Mark Rifkin's Beyond Settler Sovereignty offers a series of important critical insights as it brings the theoretical body of queer temporalities into conversation with the field of Native American and Indigenous studies. In the first chapter, Rifkin relies upon non-Native theorists like Henri Bergson, Lauren Berlant, Albert Einstein, Johannes Fabian, and Elizabeth Freeman to lay groundwork for understanding settler heteronormative conceptions of time; he then engages Native American and Indigenous studies scholars like Kevin Bruyneel, Mishuana Goeman, Deborah Miranda, Audra Simpson, Dale Turner, Robert Warrior, and others to build parameters for understanding how Indigenous formulations of time might differ and proceeds to debunk the myth of a "global 'coevalness'" (21). In fact, Rifkin warns, to insist upon a shared experience of time between settler and Indigene "reduces the immanent trajectories of indigeneity (processes of Native becoming) to a set of points—the supposedly shared now of the present, modernity, national history, and so on" (26). In this chapter, Rifkin also sets up important theoretical concepts that he will track throughout the book like storying and backgrounding.

In his second chapter, Rifkin opens with an anecdote about viewing the film Lincoln and its silent portrayal of Seneca hahësnowa:nëh (Chief) Ely S. Parker, a representation that he finds ultimately stands for Native peoples' struggles for sovereignty and the ways in which Native American identity precludes inclusion in a national narrative that centralizes the Civil War as integral to becoming. For Rifkin, Lincoln's imagining of the Civil War and its meaning can be better apprehended by analyzing "how periodization participates [End Page 323] in the storying and unfolding of national time, giving shape to the present and the sense of its potentials by reactivating . . . an inherent perceptual tradition" (50). Rifkin traces a process he calls the emancipation sublime and uses it to denote the war's meaning as a vehicle for making apparent the state's inherent democracy, a process that disallows Native peoples' inclusion in the "temporality of the union" (51–52).

Rifkin's argument is convincing in many ways, but would be helped by spending time on the intersections of "the union" and Parker's role in both it and the Iroquois Confederacy, given the founding fathers' employment of Hodinöhšö:ni:h governance as a template for designing US democracy. This concern is a minor quibble in a book spilling over with impressive insights about Indigenous temporalities and their relationship to sovereignty, however. Rifkin concludes the chapter with an analysis of non-Native depictions of Indigenous military actions in the 1862 Dakota Conflict as "temporally exceptional" (67).

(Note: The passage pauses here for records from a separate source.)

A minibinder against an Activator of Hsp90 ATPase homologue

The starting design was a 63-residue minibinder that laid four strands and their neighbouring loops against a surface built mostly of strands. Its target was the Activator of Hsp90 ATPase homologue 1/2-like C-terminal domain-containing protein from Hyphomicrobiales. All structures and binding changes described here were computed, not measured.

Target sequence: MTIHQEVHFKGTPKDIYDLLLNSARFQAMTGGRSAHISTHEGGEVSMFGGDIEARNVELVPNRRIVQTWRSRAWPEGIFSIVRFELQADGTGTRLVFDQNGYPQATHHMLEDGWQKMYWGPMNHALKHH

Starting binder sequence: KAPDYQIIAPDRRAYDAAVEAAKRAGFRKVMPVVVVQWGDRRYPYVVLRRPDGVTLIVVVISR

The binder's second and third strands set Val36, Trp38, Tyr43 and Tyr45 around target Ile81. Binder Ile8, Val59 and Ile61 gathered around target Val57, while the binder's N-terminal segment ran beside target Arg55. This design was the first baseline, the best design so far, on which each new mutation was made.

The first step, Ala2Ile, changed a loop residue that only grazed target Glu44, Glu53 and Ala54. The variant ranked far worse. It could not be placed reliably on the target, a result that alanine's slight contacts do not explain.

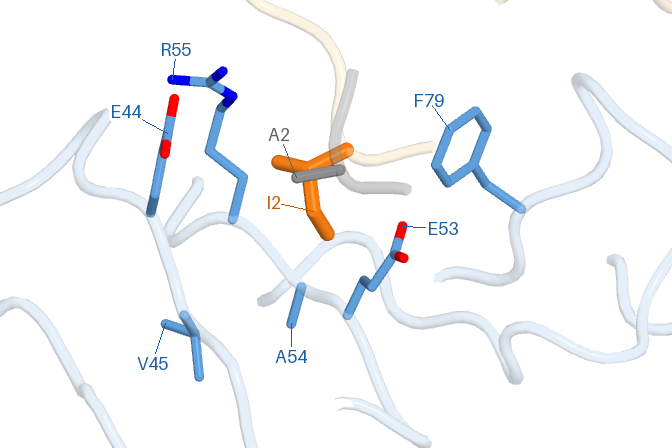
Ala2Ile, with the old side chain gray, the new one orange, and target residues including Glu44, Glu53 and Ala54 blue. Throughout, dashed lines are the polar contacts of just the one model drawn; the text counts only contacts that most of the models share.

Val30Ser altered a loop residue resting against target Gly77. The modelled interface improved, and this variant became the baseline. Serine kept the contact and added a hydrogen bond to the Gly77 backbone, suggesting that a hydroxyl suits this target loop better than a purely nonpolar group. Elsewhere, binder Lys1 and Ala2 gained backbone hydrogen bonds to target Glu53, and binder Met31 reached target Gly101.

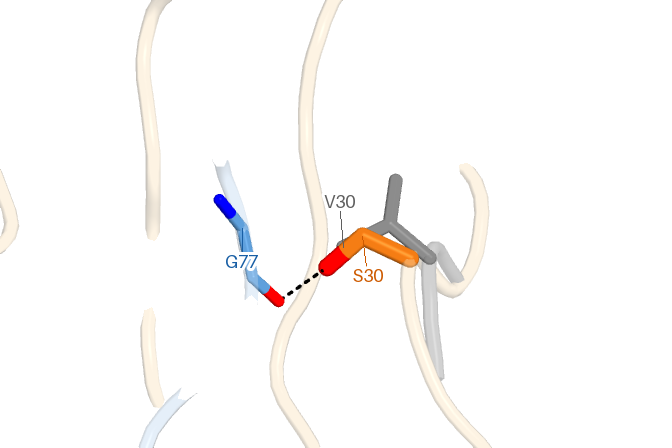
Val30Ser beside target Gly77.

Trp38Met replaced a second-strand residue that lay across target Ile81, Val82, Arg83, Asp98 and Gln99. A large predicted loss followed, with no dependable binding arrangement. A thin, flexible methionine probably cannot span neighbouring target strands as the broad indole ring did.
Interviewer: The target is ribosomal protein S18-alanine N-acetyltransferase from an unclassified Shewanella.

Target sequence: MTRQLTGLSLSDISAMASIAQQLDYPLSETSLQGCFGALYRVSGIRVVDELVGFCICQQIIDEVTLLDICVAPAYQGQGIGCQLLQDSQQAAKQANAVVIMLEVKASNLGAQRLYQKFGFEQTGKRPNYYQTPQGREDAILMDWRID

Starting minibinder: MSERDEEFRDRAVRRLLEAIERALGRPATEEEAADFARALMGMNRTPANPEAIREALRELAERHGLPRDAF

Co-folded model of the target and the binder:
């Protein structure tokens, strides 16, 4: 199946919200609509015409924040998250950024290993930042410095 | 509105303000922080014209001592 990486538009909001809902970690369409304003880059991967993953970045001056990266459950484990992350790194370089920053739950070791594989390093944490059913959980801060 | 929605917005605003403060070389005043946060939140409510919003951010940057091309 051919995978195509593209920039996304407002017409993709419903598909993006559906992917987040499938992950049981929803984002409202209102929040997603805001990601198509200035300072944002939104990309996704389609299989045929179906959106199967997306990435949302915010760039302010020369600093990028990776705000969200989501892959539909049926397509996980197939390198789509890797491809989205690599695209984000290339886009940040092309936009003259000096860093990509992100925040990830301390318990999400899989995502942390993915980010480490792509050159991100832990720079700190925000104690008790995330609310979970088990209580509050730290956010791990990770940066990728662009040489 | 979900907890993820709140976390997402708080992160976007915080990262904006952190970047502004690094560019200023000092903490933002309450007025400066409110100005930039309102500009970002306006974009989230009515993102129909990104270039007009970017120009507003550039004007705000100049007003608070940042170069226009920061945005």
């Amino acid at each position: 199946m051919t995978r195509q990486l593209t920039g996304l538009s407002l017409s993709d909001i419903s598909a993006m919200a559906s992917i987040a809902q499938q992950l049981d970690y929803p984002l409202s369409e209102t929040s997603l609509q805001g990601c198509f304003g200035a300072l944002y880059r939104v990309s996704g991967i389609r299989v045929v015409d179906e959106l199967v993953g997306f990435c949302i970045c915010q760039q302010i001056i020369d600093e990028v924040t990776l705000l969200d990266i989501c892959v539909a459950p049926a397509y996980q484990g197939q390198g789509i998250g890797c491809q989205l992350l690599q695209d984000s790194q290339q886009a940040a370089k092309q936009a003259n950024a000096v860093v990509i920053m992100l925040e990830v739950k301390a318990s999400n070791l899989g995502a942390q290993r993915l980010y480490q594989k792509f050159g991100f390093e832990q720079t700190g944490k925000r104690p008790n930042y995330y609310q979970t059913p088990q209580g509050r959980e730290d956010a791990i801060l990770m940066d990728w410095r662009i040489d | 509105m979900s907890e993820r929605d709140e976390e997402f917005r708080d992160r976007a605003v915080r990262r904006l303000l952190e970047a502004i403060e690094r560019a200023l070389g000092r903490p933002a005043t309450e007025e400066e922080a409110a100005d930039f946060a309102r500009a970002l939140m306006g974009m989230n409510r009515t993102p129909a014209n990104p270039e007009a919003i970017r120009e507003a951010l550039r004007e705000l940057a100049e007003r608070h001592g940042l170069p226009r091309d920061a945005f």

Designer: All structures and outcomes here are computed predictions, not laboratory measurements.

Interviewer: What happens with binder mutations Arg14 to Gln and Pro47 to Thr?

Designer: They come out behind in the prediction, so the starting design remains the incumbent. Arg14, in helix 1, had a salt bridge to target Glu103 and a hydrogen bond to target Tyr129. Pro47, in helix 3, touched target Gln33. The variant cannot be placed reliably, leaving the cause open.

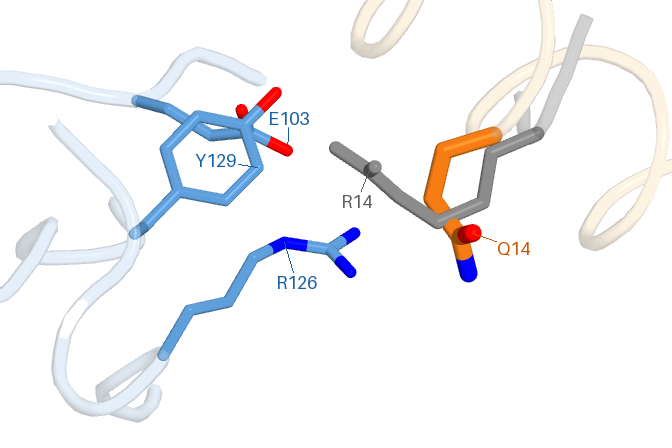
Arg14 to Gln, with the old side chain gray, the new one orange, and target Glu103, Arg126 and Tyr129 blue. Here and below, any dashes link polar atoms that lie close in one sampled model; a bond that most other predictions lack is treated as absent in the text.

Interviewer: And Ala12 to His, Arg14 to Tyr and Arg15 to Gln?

In the third chapter, Rifkin analyzes how allotment sought to impose settler temporality upon Native people through its enforcement of nuclear family structures, individualized land ownership, and participation in a cash economy and its dismantling of traditional forms of governance and cultural expression (namely clothing, language, religion, gender). Focusing upon John Joseph Mathews's novel Sundown, Rifkin argues its main character Chal's "feeling of queerness" as he comes of age attests to "the emergence and persistence of modes of perception, experience, and memory that link Osage people to that place" (98–99). Rifkin explores the Osage mineral estate as furnishing "a basis for common experiences of time" and reflecting a "duration of peoplehood," in spite of allotment efforts to divide Osage lands and dissolve these ties. Rifkin concludes that Mathews's portrayal of Osage people during the "Great Frenzy" gestures toward Osage ways of occupying the land that emphasize silences and "becoming," and depicts signal markers of Osage temporalities that run counter to American development narratives.

Rifkin's fourth chapter centers on portrayals of the Ghost Dance in Sherman Alexie's Indian Killer and Leslie Marmon Silko's Gardens [End Page 324] in the Dunes, focusing on the role of prophecy, cross-temporality, and asynchrony in Indigenous temporal formations that he terms prophetic temporality. Rifkin sees Alexie's deployment of the Ghost Dance as an...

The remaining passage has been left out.